Various agencies have been pushing for principal reductions as a means of propping up housing and reducing the high foreclosure rates. Bank of America will reportedly make bigger cuts than other banks to avoid up to $850 million in penalties, giving 200,000 homeowners the option to reduce the balances owed on their mortgages.
The Journal notes the side deal is unique to Bank of America, citing a senior administration official, noting that many of the reductions will be made on loans that were originated by Countrywide Financial and packaged into securities. Bank of America acquired Countrywide in 2008, along with their good and bad assets. The deal is unique because investors in the mortgage-backed securities may feel an impact as a result of Bank of America’s new side deal.
Massive principal reductions
According to Reuters, qualified borrowers are expected to receive principal reductions averaging over $100,000, citing a Bank of America spokesperson. Those receiving the reductions will see their mortgage balance cut to their home’s current market value, as opposed to the other banks in the settlement that cannot cut principal by over 120 percent of the home’s value.

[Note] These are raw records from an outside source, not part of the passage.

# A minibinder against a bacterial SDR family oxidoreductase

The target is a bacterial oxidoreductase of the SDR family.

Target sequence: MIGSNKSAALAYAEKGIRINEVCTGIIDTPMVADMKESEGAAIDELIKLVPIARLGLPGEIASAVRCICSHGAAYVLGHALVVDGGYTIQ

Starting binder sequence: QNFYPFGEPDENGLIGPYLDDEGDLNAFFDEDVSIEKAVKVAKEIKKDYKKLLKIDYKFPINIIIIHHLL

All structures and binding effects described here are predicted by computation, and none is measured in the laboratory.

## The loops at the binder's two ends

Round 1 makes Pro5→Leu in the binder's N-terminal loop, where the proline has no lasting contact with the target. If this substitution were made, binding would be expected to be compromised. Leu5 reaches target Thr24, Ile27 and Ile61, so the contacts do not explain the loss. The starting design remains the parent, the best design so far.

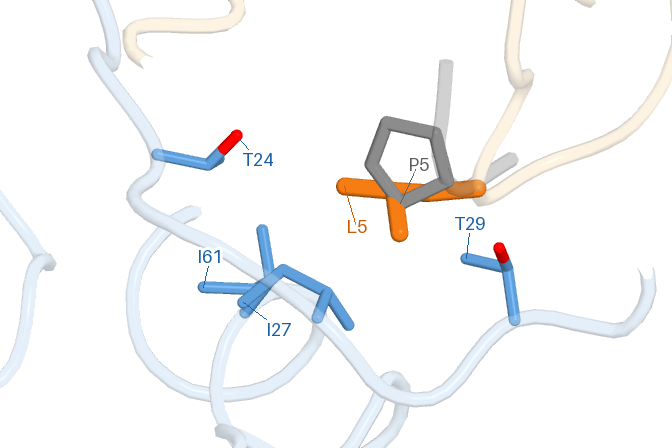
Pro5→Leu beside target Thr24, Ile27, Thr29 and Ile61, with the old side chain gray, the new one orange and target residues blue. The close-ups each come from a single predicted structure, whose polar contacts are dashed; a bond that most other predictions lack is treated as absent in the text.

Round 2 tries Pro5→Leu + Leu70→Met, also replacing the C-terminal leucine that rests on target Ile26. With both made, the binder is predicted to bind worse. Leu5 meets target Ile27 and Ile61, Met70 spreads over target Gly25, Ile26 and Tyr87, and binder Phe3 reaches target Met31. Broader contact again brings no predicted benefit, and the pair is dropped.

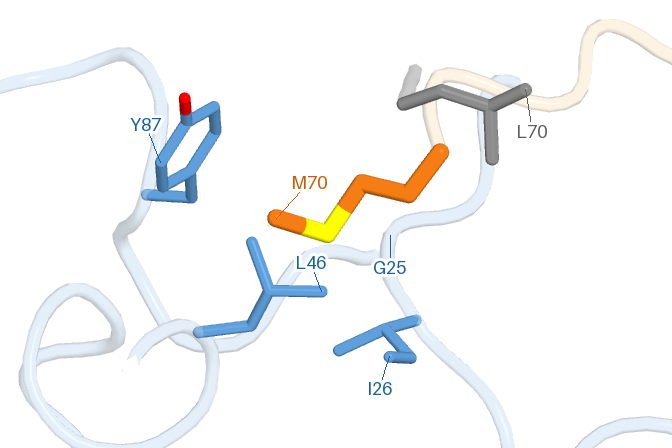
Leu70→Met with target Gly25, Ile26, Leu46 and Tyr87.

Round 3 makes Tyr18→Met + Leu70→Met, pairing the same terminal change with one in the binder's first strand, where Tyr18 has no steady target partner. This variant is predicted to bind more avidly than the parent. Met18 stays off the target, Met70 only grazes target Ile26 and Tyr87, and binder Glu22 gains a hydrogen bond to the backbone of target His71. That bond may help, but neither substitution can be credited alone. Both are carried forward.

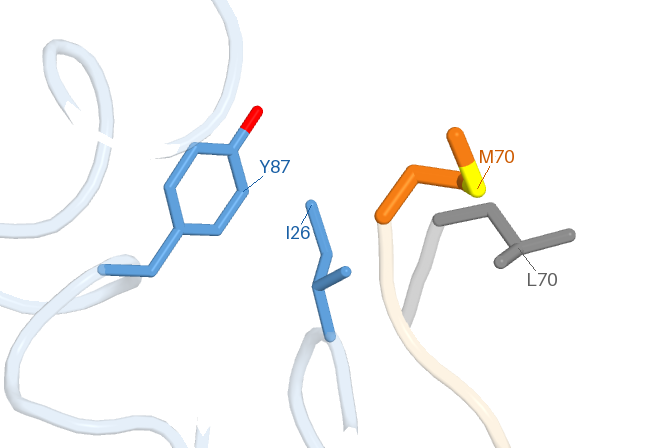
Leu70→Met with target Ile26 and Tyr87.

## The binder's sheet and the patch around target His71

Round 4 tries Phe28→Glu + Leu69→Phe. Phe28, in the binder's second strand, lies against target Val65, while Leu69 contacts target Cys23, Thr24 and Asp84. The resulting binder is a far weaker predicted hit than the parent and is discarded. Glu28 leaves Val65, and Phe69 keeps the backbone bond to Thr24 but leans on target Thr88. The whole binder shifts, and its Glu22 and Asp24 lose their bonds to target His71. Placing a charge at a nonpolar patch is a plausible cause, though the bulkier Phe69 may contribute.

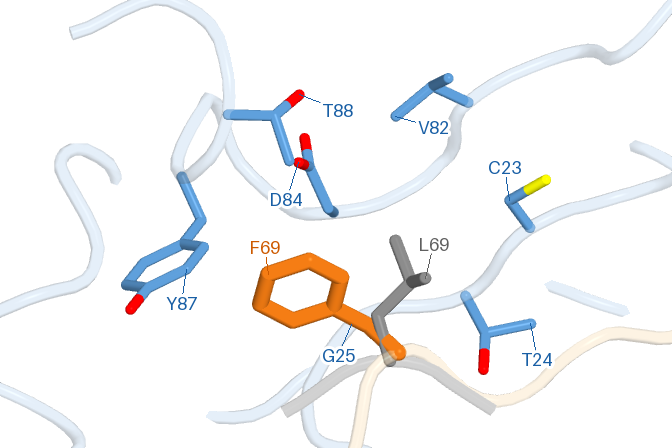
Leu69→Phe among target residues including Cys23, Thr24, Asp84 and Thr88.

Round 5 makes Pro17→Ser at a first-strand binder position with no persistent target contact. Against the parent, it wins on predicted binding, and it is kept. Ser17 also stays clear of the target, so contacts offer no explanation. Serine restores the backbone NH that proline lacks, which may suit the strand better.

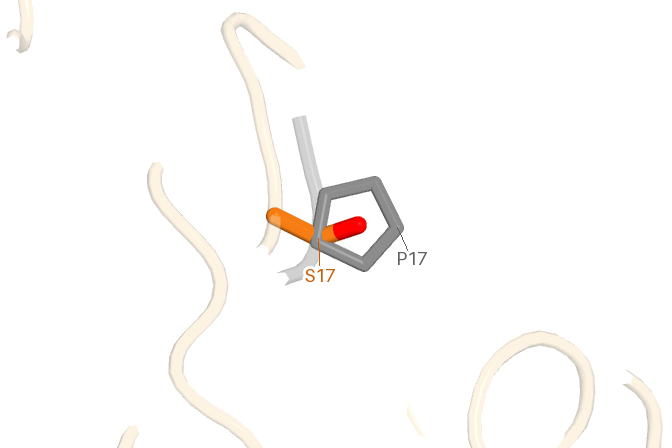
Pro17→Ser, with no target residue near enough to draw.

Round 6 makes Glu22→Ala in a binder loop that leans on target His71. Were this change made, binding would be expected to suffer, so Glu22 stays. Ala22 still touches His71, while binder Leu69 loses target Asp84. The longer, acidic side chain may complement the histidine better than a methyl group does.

Bank of America will pay nearly $11 billion of the $25 billion mortgage settlement, having the most liability after the real estate crash, particularly through their Countrywide acquisition.
Bank of America, Ally Financial, JPMorgan Chase, Citigroup and Wells Fargo have settled civilly, but all remain vulnerable to criminal charges which are being pursued by a task force recently formed by the Obama administration.